RECORDS SUPPLIED
#####

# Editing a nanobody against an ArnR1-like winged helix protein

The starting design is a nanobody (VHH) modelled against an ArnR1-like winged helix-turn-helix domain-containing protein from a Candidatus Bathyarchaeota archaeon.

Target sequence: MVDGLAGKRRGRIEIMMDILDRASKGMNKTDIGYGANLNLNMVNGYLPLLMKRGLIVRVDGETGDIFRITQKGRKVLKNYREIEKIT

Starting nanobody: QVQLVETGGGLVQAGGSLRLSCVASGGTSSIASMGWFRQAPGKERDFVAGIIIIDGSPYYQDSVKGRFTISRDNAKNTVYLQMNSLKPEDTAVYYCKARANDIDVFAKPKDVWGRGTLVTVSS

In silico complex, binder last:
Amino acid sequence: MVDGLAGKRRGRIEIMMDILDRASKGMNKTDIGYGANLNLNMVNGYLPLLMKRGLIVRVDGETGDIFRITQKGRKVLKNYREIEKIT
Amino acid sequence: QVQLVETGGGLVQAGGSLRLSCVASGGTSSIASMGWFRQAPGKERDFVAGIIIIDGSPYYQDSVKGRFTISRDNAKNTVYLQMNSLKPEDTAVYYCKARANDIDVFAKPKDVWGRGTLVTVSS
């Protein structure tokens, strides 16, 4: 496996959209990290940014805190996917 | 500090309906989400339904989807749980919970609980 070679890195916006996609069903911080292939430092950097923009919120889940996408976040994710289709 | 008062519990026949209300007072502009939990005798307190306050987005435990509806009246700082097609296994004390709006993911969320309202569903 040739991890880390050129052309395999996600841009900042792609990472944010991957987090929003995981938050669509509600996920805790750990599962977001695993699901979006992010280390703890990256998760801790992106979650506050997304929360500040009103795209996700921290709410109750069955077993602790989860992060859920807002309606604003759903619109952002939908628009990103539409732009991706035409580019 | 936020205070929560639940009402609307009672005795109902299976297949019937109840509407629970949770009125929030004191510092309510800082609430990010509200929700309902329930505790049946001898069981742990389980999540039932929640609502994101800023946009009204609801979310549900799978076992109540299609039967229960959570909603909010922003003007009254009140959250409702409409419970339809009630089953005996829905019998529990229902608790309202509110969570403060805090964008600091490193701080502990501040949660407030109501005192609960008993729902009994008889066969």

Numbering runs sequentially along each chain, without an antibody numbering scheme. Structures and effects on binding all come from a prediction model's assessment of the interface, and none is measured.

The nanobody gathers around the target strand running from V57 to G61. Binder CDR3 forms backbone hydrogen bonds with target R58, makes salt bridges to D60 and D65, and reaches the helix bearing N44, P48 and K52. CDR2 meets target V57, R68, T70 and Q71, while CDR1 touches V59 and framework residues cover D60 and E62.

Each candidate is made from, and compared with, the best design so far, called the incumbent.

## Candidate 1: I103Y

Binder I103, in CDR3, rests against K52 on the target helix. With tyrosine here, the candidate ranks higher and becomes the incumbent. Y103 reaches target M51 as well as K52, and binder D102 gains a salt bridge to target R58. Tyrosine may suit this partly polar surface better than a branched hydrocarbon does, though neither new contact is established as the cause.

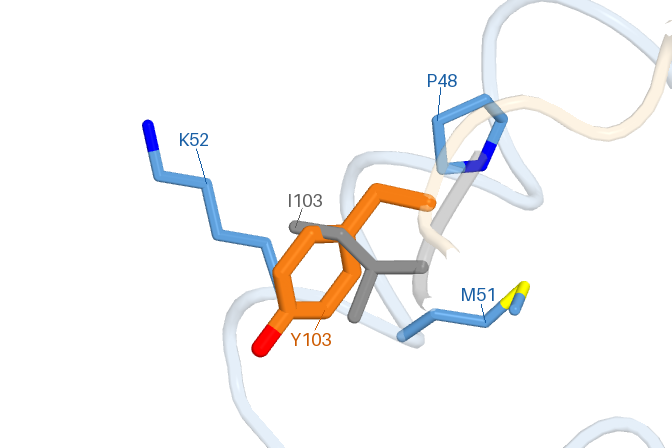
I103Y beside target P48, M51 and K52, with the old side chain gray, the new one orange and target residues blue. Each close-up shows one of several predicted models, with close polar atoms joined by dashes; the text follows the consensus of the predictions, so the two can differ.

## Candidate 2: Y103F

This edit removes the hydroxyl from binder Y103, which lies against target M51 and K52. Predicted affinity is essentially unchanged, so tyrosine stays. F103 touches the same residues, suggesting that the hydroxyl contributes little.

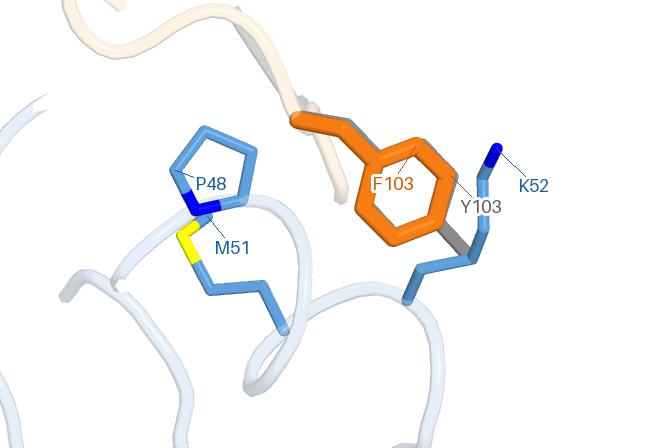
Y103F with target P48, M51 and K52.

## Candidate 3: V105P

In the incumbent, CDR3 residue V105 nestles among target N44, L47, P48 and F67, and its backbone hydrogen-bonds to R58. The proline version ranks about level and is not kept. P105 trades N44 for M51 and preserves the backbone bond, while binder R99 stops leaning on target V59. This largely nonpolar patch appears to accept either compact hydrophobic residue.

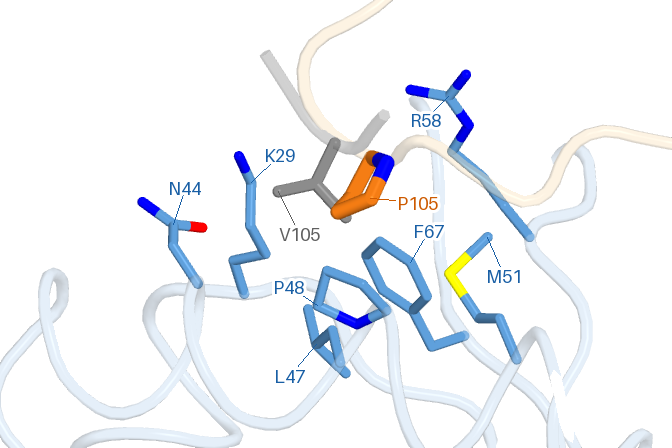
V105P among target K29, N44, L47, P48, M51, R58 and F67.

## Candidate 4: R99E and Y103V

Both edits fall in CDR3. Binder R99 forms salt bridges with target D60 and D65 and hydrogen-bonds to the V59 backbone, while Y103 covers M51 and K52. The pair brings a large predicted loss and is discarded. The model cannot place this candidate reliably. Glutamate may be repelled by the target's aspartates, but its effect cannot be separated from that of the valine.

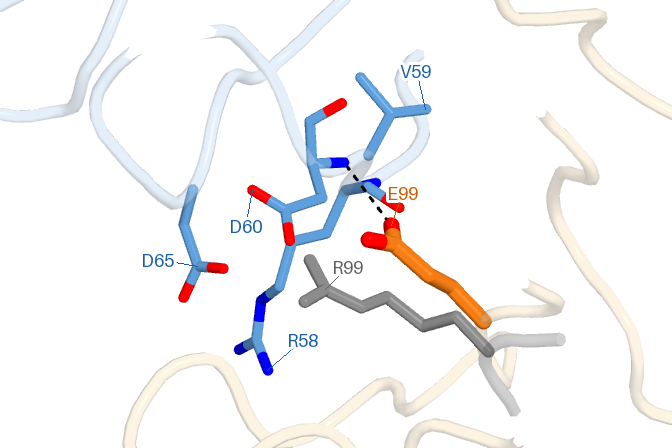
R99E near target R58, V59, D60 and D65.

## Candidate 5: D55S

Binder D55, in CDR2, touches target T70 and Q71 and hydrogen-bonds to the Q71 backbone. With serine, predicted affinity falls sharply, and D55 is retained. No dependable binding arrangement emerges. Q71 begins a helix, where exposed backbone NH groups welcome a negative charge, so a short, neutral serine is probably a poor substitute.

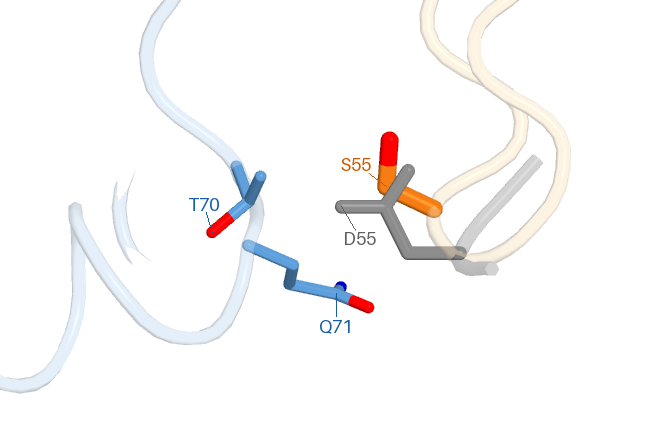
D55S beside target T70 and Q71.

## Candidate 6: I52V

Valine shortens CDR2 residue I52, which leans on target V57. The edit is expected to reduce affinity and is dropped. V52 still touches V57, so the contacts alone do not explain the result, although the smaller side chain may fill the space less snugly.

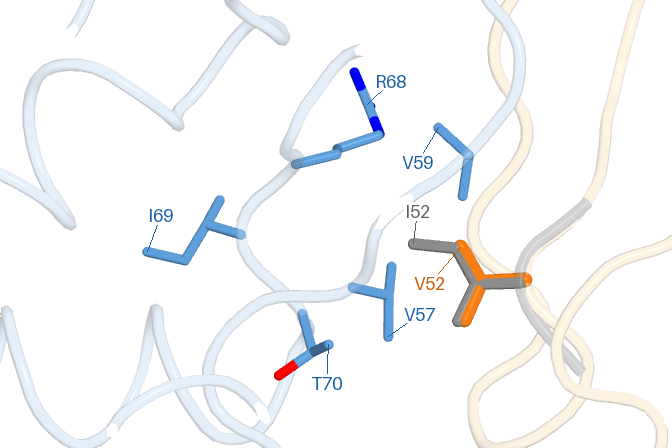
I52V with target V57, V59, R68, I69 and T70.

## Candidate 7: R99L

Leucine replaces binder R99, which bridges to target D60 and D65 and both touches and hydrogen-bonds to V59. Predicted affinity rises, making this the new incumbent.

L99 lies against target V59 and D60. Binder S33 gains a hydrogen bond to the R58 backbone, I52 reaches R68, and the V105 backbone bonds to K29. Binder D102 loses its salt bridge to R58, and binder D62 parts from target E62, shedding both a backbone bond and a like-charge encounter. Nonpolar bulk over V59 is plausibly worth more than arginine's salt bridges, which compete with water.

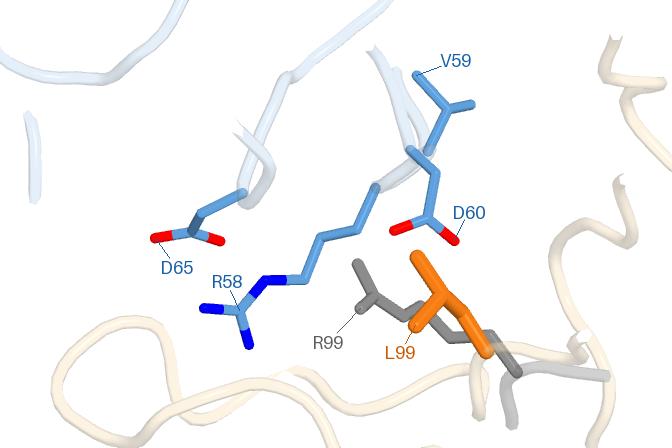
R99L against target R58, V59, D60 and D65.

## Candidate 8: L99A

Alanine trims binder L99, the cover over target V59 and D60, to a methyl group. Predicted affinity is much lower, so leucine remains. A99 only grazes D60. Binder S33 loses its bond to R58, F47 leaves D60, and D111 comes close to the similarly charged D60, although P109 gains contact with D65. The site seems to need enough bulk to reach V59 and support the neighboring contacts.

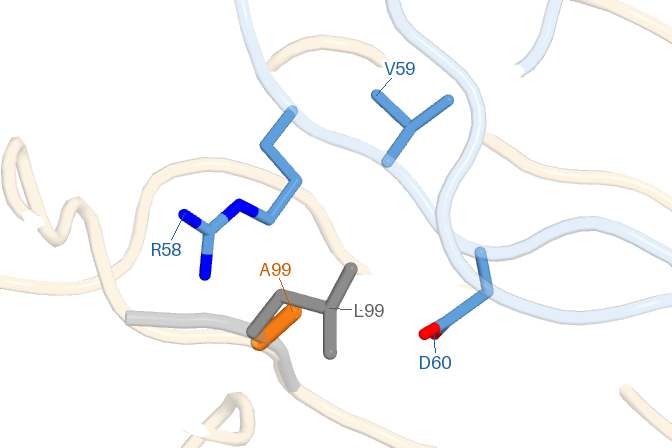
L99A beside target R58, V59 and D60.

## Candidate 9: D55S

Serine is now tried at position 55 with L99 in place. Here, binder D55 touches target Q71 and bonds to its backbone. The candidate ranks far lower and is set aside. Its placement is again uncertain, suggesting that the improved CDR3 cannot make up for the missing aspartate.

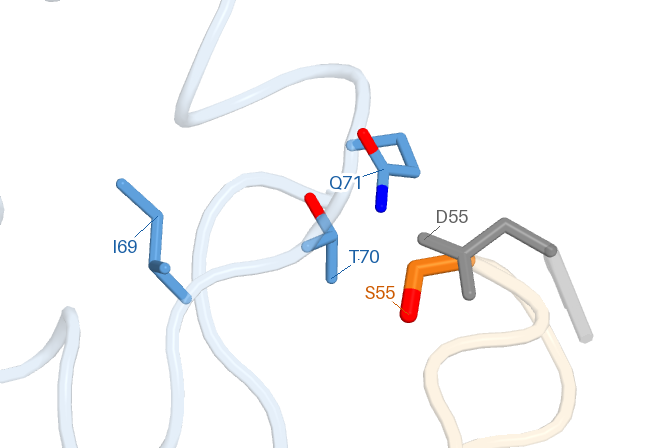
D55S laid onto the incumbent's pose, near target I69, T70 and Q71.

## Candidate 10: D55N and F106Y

#####

EXERCISE PROMPT
Write back the stretch of lines above that begins with the line holding "## Candidate 2: Y103F" and ends with the line holding "## Candidate 4: R99E and Y103V", both included, exactly as written. Pictures stay out.

OUTPUT FOR THIS EXERCISE
## Candidate 2: Y103F

This edit removes the hydroxyl from binder Y103, which lies against target M51 and K52. Predicted affinity is essentially unchanged, so tyrosine stays. F103 touches the same residues, suggesting that the hydroxyl contributes little.

Y103F with target P48, M51 and K52.

## Candidate 3: V105P

In the incumbent, CDR3 residue V105 nestles among target N44, L47, P48 and F67, and its backbone hydrogen-bonds to R58. The proline version ranks about level and is not kept. P105 trades N44 for M51 and preserves the backbone bond, while binder R99 stops leaning on target V59. This largely nonpolar patch appears to accept either compact hydrophobic residue.

V105P among target K29, N44, L47, P48, M51, R58 and F67.

## Candidate 4: R99E and Y103V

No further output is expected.